Not a week goes by that some anxious reader doesn't call or write in abject barbecue panic: "Please! Help! We've moved, and somehow, I lost your Beer Can Chicken recipe! Would you please send me a copy?"
If it's not an anguished cry for my recipe, it's a tip from outraged readers telling me that Williams-Sonoma or some other fancy-pants outfit is selling yet another ridiculously overpriced beer can chicken gadget, from which I receive not one thin dime.
Here's what you do: Fire up your computer, watch the video, read Good Eating and Daley. Then fire up your charcoal grill on the indirect method with a temperature of 260 to 300 degrees. Close the underneath vents by half when the coals are ready.
And don't forget to finish this column. Like any egomaniacal chef, I've held back an important feature. Today, I give it freely to loyal readers who haven't yet skipped over to Daley's column for the wine pairings.
A hoofta (an ancient Greek measurement) is the best way to apply spices for Beer Can Chicken or any other dish.
"You have to give exact measurements, such as a tablespoon, a teaspoon and so on. You can't tell readers to use a hoofta," Daley said. "What's a hoofta?"
Apparently, the Tribune's test kitchen was outraged by the hoofta anomaly. They sent Daley a note, shrieking, "Bill! We need specific measurements [not Kass' hooftas]!"
But let me tell you something. It's my column. And I'm using hooftas.
Please understand, my wine-sipping friends, that hoofta is the ancient Greek measurement for all accomplished chefs, from the late Julia Child to the writer Salman Rushdie's supremely sultry ex-wife, Padma Lakshmi, Bobby Flay, Emeril Lagasse, my wife, and me.
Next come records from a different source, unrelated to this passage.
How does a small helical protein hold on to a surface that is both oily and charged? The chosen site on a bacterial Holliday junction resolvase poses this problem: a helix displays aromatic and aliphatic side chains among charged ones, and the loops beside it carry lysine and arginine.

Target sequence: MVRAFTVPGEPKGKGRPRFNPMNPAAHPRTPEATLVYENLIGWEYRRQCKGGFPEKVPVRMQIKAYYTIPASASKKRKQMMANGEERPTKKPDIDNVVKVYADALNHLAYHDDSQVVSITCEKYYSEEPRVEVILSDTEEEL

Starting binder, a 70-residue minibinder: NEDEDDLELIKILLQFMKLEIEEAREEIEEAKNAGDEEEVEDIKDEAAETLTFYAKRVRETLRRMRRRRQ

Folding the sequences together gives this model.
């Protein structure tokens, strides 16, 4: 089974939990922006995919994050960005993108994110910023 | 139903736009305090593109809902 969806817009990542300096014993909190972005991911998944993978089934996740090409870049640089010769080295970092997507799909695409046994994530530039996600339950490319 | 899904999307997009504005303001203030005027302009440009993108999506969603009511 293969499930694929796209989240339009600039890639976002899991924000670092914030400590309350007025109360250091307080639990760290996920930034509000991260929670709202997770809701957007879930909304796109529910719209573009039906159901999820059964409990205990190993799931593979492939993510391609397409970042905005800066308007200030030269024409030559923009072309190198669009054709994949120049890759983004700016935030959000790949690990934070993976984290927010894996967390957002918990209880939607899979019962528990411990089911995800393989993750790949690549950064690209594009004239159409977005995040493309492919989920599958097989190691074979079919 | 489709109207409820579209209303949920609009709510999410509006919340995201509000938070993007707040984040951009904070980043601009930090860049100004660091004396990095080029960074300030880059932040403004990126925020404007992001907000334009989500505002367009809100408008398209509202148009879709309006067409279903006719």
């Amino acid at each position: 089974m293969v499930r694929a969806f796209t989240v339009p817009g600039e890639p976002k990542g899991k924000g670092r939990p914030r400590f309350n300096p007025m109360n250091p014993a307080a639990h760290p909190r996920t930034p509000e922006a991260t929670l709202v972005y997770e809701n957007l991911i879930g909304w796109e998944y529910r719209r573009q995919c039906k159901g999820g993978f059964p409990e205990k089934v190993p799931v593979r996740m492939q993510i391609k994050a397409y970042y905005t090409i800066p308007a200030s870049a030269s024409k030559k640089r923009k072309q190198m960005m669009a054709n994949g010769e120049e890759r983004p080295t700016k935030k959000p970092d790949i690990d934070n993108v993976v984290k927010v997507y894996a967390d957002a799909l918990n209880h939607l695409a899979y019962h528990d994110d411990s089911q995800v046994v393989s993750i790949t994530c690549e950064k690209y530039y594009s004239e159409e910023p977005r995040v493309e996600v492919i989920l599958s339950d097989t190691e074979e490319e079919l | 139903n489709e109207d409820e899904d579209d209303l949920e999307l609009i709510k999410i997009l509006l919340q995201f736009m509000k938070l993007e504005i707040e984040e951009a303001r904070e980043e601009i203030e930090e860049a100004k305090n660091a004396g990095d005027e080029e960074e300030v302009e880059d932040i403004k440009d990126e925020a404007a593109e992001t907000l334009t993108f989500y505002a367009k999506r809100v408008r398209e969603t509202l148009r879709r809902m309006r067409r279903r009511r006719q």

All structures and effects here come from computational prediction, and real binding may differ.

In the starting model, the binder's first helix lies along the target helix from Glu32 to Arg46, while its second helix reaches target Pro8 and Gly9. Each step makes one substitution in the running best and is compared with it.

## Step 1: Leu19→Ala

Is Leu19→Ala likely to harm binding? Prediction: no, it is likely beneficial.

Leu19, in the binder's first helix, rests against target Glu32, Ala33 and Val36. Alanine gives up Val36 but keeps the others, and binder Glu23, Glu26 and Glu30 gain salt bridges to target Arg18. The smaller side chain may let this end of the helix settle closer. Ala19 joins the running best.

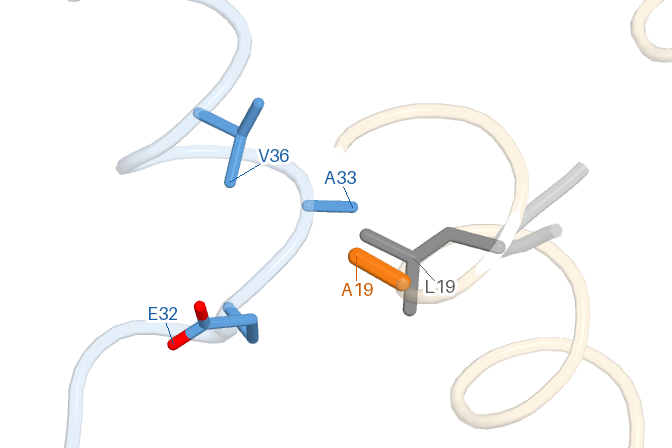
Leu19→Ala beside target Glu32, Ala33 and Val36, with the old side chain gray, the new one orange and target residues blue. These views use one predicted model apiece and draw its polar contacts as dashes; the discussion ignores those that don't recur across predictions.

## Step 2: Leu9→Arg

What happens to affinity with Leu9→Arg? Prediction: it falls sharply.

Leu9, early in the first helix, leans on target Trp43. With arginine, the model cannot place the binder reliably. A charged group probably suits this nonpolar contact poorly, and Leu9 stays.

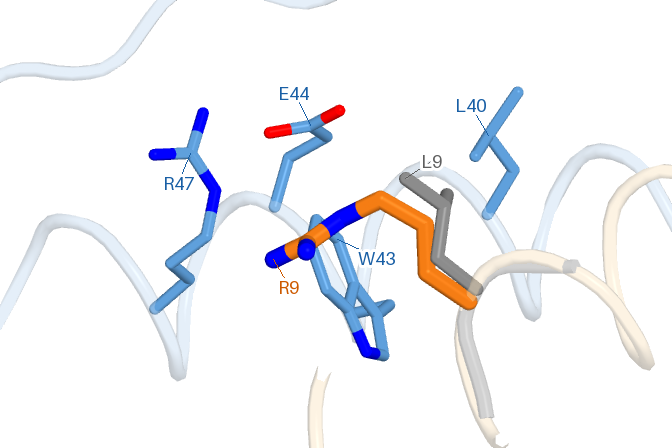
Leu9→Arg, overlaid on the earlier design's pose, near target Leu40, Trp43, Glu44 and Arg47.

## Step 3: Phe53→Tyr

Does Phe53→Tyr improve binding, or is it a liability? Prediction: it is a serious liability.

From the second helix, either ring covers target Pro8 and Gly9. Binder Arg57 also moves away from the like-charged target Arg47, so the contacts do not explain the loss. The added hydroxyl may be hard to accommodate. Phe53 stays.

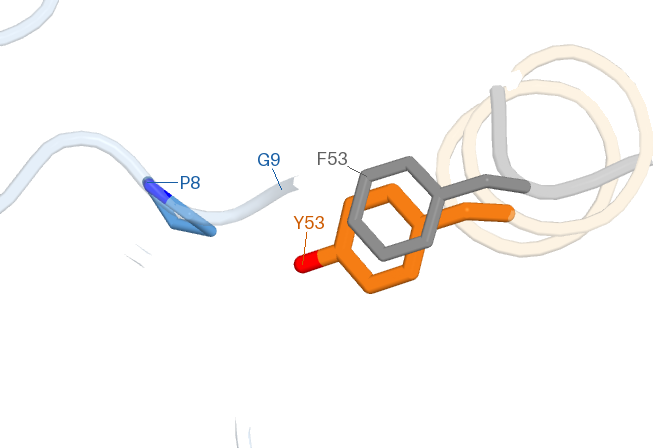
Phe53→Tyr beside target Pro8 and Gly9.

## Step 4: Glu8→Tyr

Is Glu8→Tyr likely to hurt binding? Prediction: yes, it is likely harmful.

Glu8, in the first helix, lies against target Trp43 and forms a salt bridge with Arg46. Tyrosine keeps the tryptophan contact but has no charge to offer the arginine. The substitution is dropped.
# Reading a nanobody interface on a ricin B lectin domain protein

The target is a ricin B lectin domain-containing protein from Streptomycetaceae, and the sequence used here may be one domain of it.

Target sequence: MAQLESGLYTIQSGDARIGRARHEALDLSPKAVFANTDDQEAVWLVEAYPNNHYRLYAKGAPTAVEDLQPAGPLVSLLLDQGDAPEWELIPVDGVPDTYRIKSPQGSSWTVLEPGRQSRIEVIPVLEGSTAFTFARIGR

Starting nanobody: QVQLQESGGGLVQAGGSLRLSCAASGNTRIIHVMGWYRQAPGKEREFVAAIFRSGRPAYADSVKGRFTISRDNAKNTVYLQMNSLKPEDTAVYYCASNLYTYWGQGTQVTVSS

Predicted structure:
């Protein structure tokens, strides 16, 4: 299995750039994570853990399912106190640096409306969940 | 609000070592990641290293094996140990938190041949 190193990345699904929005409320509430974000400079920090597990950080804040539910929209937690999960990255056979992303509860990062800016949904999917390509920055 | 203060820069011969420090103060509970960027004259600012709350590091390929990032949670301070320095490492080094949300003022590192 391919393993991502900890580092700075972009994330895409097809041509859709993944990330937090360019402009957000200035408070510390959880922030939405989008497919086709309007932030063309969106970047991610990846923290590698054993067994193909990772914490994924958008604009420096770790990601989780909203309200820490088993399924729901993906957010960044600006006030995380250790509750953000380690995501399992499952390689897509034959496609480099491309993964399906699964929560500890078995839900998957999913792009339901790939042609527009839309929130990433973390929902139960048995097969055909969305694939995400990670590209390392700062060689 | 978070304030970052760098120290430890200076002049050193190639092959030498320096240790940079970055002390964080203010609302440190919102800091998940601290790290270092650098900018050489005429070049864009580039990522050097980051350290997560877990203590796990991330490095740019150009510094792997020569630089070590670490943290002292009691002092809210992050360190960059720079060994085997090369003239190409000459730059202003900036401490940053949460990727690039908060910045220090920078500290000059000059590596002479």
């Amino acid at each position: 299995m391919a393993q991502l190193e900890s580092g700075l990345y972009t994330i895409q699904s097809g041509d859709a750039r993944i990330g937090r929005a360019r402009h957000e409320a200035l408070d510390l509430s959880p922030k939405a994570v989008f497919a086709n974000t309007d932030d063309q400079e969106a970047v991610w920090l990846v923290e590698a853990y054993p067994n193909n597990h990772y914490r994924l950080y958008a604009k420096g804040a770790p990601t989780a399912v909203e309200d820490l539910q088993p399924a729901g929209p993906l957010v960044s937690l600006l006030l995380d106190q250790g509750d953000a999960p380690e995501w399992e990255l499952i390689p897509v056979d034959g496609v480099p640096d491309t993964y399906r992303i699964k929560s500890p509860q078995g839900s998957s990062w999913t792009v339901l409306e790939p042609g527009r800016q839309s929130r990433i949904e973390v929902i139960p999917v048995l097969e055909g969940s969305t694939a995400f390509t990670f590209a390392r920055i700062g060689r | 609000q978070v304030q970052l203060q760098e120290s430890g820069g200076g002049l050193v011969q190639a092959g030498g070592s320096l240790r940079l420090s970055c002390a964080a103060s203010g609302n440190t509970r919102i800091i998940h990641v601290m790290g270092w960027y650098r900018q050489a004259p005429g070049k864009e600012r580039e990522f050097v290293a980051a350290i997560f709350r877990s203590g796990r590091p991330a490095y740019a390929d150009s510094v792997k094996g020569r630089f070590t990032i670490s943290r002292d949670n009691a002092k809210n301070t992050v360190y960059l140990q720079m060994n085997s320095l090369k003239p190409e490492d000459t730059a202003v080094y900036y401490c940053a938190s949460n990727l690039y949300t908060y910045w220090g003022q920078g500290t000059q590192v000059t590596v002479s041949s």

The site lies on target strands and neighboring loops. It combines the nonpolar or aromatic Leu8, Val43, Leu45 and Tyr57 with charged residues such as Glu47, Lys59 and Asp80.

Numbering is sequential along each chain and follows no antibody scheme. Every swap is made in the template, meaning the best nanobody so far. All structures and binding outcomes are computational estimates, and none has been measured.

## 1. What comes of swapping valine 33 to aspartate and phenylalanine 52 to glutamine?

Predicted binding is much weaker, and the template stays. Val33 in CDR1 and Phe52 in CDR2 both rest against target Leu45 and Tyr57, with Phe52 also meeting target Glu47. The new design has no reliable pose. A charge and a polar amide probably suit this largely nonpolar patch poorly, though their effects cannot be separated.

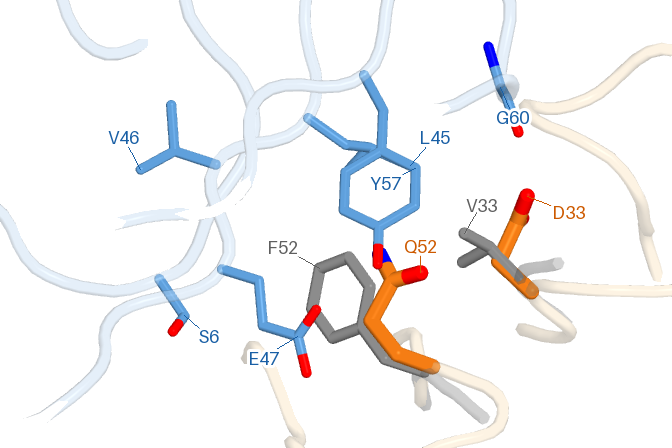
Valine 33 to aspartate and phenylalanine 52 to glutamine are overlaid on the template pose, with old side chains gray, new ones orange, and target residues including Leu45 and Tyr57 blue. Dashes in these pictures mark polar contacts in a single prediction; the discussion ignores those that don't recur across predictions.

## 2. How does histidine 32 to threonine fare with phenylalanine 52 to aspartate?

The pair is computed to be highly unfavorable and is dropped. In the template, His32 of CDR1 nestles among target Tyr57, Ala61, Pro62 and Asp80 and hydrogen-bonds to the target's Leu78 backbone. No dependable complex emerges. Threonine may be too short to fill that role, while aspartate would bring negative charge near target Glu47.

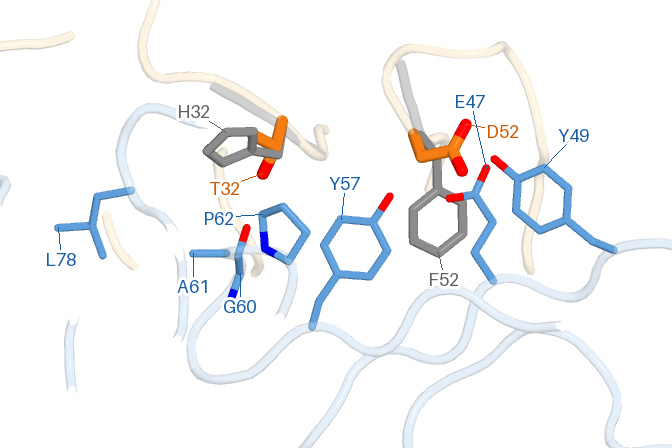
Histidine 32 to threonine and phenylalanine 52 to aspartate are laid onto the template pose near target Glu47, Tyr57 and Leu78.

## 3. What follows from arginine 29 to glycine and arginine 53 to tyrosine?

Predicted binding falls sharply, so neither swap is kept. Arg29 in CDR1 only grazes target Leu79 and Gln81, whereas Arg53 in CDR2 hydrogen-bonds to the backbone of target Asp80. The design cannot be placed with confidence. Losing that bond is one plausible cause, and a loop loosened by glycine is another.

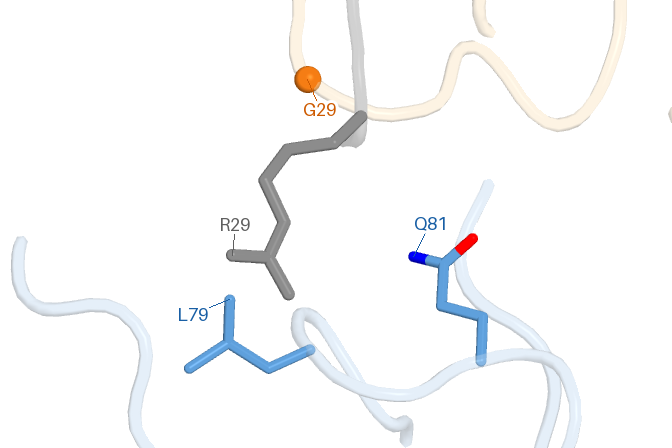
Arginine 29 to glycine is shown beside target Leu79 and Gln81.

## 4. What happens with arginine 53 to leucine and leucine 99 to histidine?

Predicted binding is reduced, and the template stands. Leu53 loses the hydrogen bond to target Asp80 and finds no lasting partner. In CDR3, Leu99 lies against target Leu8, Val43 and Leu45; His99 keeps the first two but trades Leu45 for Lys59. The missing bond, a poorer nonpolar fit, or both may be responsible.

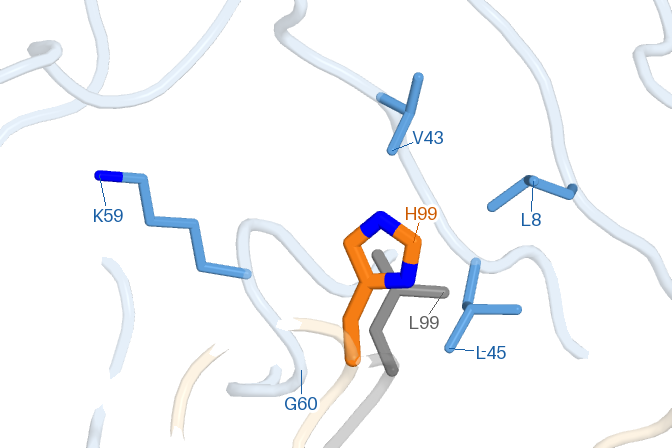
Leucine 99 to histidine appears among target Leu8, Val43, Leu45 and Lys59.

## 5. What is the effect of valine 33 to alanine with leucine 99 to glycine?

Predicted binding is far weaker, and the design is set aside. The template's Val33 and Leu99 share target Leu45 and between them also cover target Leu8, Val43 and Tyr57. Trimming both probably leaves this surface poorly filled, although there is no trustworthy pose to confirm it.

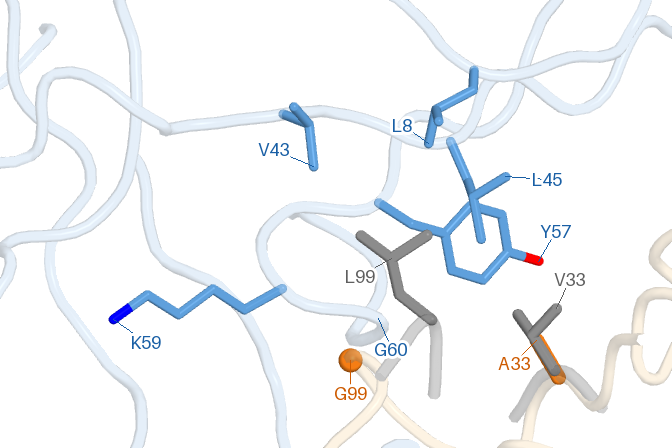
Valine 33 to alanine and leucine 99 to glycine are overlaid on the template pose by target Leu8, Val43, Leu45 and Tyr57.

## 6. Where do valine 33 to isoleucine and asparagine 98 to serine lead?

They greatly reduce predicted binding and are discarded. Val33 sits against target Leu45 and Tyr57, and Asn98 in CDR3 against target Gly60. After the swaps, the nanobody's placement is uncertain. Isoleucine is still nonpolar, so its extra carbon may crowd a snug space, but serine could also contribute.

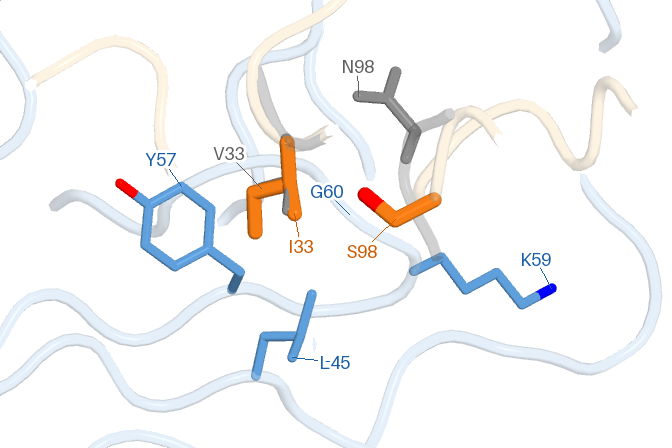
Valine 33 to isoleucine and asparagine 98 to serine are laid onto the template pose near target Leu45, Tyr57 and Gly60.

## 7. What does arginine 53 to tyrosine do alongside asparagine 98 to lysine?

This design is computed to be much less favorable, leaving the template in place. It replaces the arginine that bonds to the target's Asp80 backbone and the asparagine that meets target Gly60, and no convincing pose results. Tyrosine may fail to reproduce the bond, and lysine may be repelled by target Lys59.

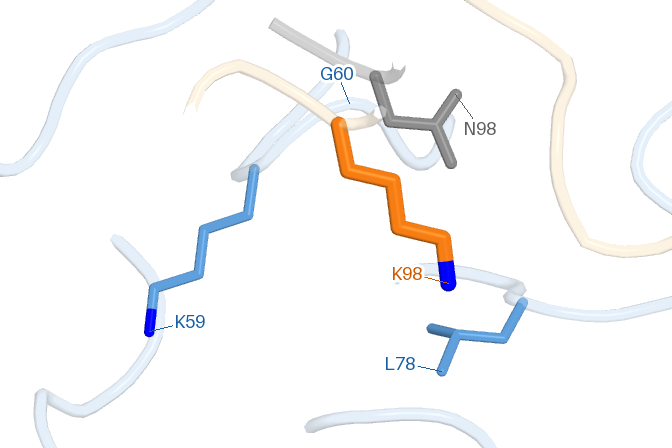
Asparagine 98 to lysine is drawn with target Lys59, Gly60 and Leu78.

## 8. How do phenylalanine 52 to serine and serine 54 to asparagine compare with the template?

It may have all started when Catherine de Medici imported Greek chefs to Europe from Constantinople, as that great city fell to the Turks. She imported the chefs so fellow Florentines would finally have something tasty to eat. The Byzantine chefs wore those funny hats, now worn by French cooks, which you probably didn't know.
They didn't use silly gadgets, like tablespoons or Williams-Sonoma beer-can chicken roasters. They used hooftas.
A hoofta is the amount of spice that fits comfortably in your palm. There is also the half hoofta and the quarter hoofta.
Armed with this knowledge, now you can truly grasp my recipe. So after I soaked and rinsed the chickens -- gorgeous Bell and Evans free-range birds from Casey's Market in Western Springs -- and lemoned and oiled them up, I rubbed each with about two hooftas of Cavender's Greek Seasoning. Or, make your own rub with various hooftas of oregano, salt and pepper and garlic powder to taste.
For the Good Eating meal, my colleague Wings fixed rosemary potatoes. We had simple grilled asparagus and tasty Gary's Stuffed Pepper Treats -- jalapenos stuffed with chorizo, cheese, dates and wrapped in bacon. What wine goes with that?
As for Kass' Beer Can Chicken™, it's best that you follow my instructions. Use hooftas. And cook over wood charcoal, adding coals if necessary, though you can do this in an oven too.
With a grill, cover and wait. Some 75 minutes to 90 minutes later, depending on the size of the bird and the heat of the fire, when the juices run clear, you'll have a chicken fit to serve the president of the United States on the 4th of July.